– Тогда помолчим.
– Молчать необязательно, просто хаять его сейчас уже не стоит, да и бесполезно это. Далеко до могилы?
– Нет! Сейчас перейдем на соседнюю дорожку, там метров пятьдесят прямо к забору и чуть в сторону.
– Идем.
Могила бывшего мужа Надежды была неплохо оформлена, имелся памятник с надгробной плитой, оградка с калиткой и даже столик со скамейкой, но сильно запущена. Еще прошлогодний бурьян закрывал все пространство участка. Женщина и на этот раз не стала хоть имитировать уборку, бросила в траву букетик и повернулась к Власенко:
– Вот и все. Свиделись. Можем идти дальше.
– Ты бы хоть немного могилу прибрала!
Надежда ответила жестко:
– Обойдется и так, пусть благодарит там, на небесах, что похоронила, да все как у людей сделала. От детей деньги оторвала, а сделала.

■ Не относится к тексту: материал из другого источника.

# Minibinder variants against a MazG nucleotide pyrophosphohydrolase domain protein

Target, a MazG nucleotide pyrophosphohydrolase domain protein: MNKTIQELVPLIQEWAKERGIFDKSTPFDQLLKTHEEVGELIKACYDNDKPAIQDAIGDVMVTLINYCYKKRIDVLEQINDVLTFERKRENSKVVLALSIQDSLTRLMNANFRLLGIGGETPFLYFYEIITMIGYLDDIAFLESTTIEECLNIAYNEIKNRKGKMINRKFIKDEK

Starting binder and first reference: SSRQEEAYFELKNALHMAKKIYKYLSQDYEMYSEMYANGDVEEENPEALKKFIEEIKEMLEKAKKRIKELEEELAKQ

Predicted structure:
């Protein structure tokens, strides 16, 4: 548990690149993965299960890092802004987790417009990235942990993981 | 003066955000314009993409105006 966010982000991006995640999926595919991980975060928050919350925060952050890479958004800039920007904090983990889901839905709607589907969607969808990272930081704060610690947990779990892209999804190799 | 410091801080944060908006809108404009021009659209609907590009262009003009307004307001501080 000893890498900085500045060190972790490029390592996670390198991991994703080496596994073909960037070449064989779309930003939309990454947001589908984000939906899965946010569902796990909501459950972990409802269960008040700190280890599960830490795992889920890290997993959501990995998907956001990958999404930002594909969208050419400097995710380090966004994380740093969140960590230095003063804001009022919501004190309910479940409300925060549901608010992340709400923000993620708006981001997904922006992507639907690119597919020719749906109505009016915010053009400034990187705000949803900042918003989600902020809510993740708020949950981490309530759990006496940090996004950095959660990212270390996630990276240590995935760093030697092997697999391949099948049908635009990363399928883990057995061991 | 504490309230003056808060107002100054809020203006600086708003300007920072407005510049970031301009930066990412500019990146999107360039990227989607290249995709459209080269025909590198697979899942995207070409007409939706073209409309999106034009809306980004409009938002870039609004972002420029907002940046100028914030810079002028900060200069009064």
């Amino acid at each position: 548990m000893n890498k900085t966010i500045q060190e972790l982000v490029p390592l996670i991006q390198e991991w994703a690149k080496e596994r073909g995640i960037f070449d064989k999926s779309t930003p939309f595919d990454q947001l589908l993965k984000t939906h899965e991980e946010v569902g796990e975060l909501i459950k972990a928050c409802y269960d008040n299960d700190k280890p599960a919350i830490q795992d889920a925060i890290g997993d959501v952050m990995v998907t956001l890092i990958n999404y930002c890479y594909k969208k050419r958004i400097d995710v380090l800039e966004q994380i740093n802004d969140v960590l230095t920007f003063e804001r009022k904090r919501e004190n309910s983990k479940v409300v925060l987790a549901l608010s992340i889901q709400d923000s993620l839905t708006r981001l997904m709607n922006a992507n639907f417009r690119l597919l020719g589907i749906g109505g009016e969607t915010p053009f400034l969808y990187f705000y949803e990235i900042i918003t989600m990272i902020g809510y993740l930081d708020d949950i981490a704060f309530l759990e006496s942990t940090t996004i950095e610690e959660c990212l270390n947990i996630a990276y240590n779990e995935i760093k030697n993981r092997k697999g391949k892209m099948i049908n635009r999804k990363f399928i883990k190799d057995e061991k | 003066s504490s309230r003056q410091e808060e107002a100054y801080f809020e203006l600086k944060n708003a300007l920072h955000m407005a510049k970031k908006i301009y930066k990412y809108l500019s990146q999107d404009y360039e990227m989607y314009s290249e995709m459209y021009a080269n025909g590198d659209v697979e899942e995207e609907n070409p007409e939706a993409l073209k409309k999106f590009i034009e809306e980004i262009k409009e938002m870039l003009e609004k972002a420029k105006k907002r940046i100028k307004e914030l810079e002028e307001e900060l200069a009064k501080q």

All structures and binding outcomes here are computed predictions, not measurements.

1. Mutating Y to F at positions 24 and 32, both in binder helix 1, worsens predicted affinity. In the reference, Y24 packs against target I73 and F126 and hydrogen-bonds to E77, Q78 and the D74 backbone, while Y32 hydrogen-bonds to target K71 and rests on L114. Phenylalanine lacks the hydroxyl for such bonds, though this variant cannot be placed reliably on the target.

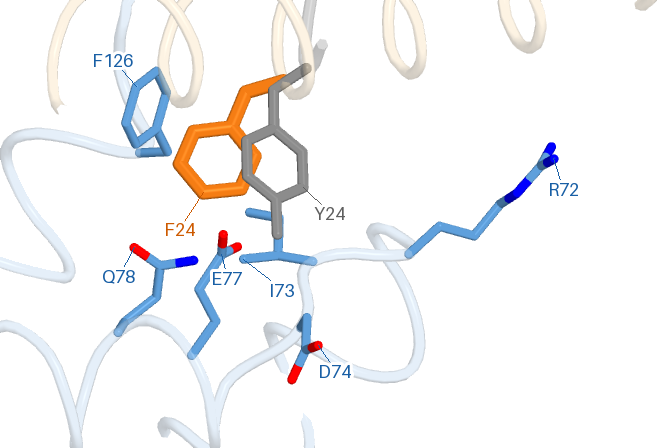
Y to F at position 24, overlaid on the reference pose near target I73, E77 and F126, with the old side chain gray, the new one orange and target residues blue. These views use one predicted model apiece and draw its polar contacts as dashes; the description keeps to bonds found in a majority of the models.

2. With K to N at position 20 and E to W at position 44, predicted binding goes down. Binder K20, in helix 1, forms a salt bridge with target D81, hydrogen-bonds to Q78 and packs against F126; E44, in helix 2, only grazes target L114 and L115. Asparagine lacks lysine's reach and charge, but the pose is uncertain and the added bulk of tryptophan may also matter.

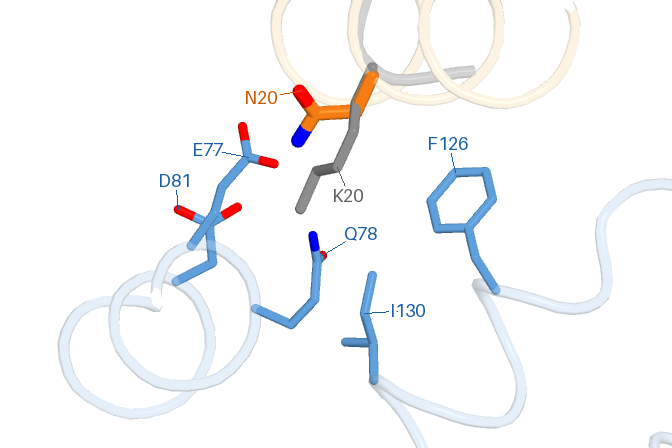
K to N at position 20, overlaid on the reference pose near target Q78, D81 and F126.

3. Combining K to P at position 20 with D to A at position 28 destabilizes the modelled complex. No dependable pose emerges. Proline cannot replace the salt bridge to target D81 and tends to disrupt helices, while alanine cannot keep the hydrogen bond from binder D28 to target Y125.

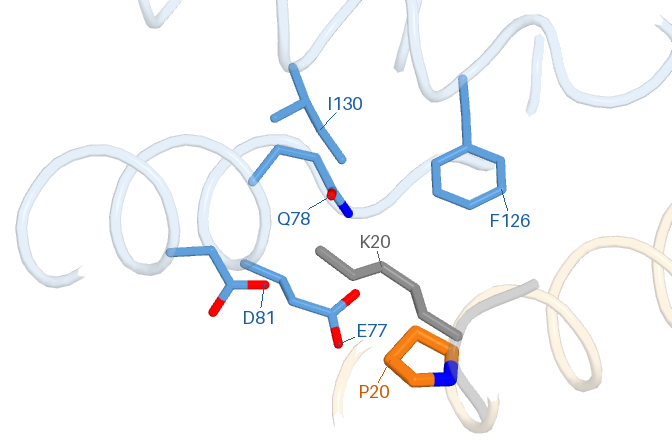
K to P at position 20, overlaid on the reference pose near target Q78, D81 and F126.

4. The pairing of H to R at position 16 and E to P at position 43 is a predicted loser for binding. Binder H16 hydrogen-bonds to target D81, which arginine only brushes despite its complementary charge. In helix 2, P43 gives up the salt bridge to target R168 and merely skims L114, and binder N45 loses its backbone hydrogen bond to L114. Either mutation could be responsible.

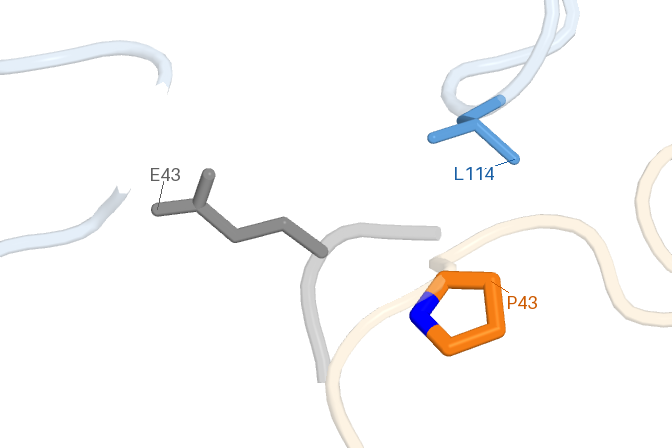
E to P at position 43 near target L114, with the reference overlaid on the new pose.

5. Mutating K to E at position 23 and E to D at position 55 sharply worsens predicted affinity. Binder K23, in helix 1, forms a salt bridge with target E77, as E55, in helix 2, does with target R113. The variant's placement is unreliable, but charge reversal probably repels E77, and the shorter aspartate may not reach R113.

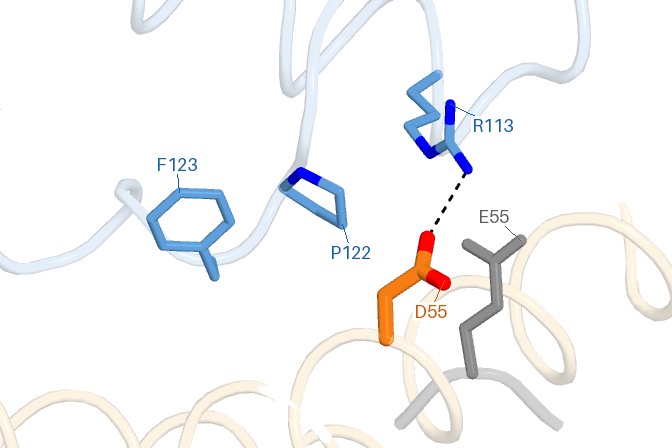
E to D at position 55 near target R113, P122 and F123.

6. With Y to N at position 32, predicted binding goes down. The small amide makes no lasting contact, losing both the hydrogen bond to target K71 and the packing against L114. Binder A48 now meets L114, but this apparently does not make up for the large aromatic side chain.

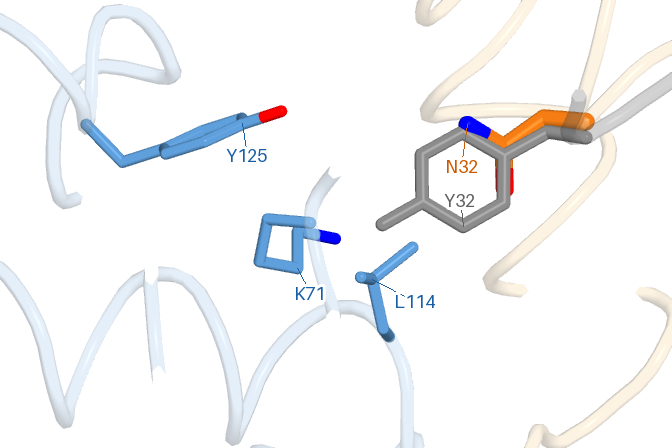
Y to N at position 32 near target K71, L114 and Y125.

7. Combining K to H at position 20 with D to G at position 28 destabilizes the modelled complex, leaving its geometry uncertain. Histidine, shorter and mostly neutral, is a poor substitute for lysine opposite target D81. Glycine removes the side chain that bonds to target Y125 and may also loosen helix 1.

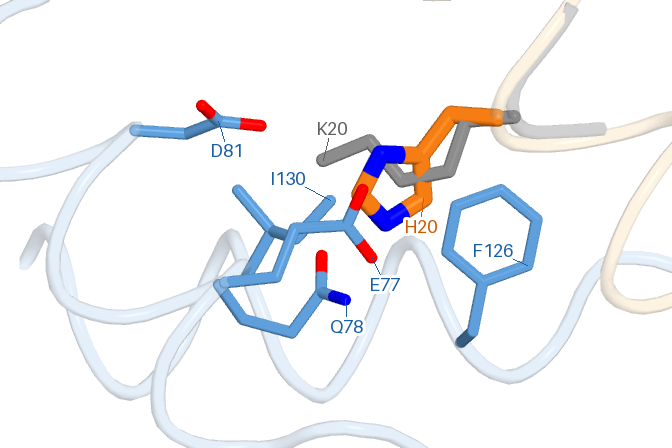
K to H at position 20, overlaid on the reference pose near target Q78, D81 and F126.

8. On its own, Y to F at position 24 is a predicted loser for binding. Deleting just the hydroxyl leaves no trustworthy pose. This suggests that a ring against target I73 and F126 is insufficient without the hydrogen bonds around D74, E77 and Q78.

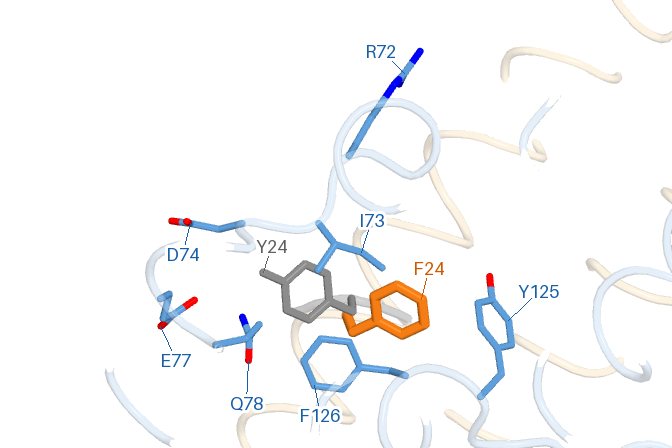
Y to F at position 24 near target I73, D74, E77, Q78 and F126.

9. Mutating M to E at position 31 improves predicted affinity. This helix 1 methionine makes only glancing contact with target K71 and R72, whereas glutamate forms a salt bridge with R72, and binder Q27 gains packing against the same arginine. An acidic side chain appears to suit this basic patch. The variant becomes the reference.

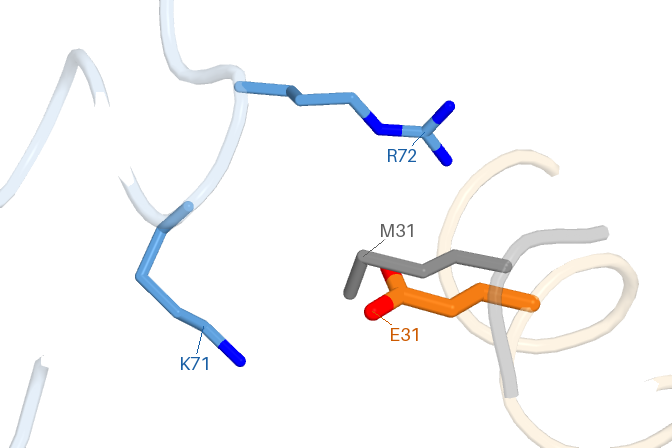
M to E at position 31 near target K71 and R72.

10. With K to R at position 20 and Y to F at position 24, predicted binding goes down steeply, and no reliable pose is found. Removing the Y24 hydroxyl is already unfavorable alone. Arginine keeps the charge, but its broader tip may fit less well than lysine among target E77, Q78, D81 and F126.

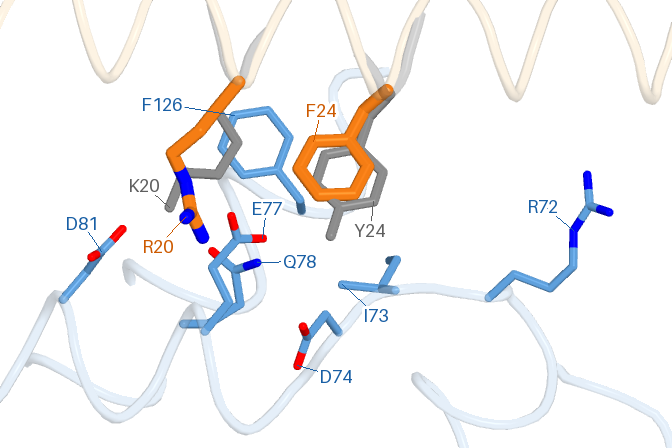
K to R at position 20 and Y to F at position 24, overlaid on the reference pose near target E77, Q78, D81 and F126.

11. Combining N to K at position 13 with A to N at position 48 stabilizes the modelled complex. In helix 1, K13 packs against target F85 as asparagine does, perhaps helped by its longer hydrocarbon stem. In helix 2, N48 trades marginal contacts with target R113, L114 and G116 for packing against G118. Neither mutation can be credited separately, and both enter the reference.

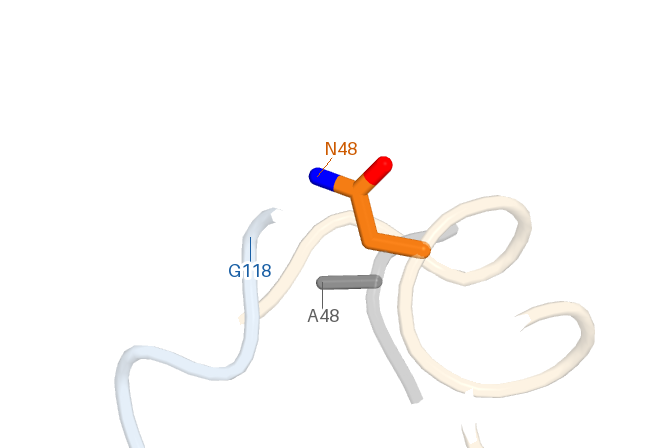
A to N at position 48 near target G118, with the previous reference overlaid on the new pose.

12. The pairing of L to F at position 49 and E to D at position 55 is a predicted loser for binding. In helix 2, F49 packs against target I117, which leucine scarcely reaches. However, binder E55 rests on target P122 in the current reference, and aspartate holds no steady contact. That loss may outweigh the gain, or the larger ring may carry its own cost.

– Сколько ему было? Я не вижу даты на памятнике.
– Сорок два.
– Молодой.
– Да, молодой. Но хватит об этом. Идем по твоим делам. Они важнее и благороднее, чем торчание у могилы пьяницы-эгоиста.
Прапорщик никак не среагировал на последнюю реплику спутницы, выйдя на асфальтированную дорожку. Взглянул на часы – 14.20. Минут через десять должен показаться траурный кортеж с телами семьи Шариповых. Можно сближаться с могилами, но перед этим Власенко решил провести первую круговую съемку. Он включил камеру, открыл миниатюрный дисплей, настроил фокус и медленно повернулся вокруг своей оси.
Надежда не поняла движений прапорщика, забыв о покупке, поэтому спросила:
– Ты чего крутишься?
– Не кручусь, а снимаю местность.
– А! Я совсем про камеру забыла. Но, по-моему, ничего интересного на кладбище нет.
– Посмотрим. Позже, на пленке. Идем дальше.
– Идем.
Петр вновь взял женщину под руку:
– Надя! Я очень тебя прошу, находясь возле гробов с телами семьи Шариповых, пожалуйста, постарайся держать себя в эмоциональном плане. Нет, слезу, конечно, пустить можешь, это для женщин естественно, но не более того. Для наблюдателей извне, если таковые объявятся на кладбище, мы не должны вызвать интереса. Так, посторонние прохожие, проведавшие своих родственников, по случаю заглянувшие и на чужие похороны. Договорились?
– Ой, Петя, не знаю, смогу ли? Ведь в гробах будут дети.
Посуровевшим голосом прапорщик сказал:
– Гробы будут закрыты.
– И все равно. Детские гробы – они маленькие, а это еще страшней.
– Надя! Ты должна сдержать себя. Лучше смотри по сторонам, а? Но не открыто! А так, время от времени, бросая взгляд то вправо, то влево. Это и отвлечет тебя, и, возможно, позволит увидеть то, что пропущу я.
– Хорошо, я постараюсь.
– Вот и лады.
Власенко вызвал Гончарова, но тот не ответил. Наверное, находился среди людей и не мог выйти на связь. Это означало, что процессия приближается к кладбищу.
Четыре автобуса и черная «Волга» появились, как только прапорщик с Надеждой вышли на центральную аллею. Траурный кортеж проследовал мимо пары, медленно идущей к периметру ограждения кладбища.
Автобусы остановились у самого забора, из них вышли люди, в большинстве своем в милицейской форме, у пятерых из них были при себе автоматы. После короткой паузы, а вернее, совещания, из автобусов извлекли гробы. Власенко с женщиной находились уже метрах в тридцати от последнего катафалка, как радиостанция прапорщика выдала сигнал вызова:
– Влас, ответь.
– Слушаю.
– Замедли движение и начинай съемку.
– Я уже ее начал.
– Хорошо. Обрати внимание на центральный вход. По-моему, в ходе движения по городу за нами шла «БМВ», номер был смазан.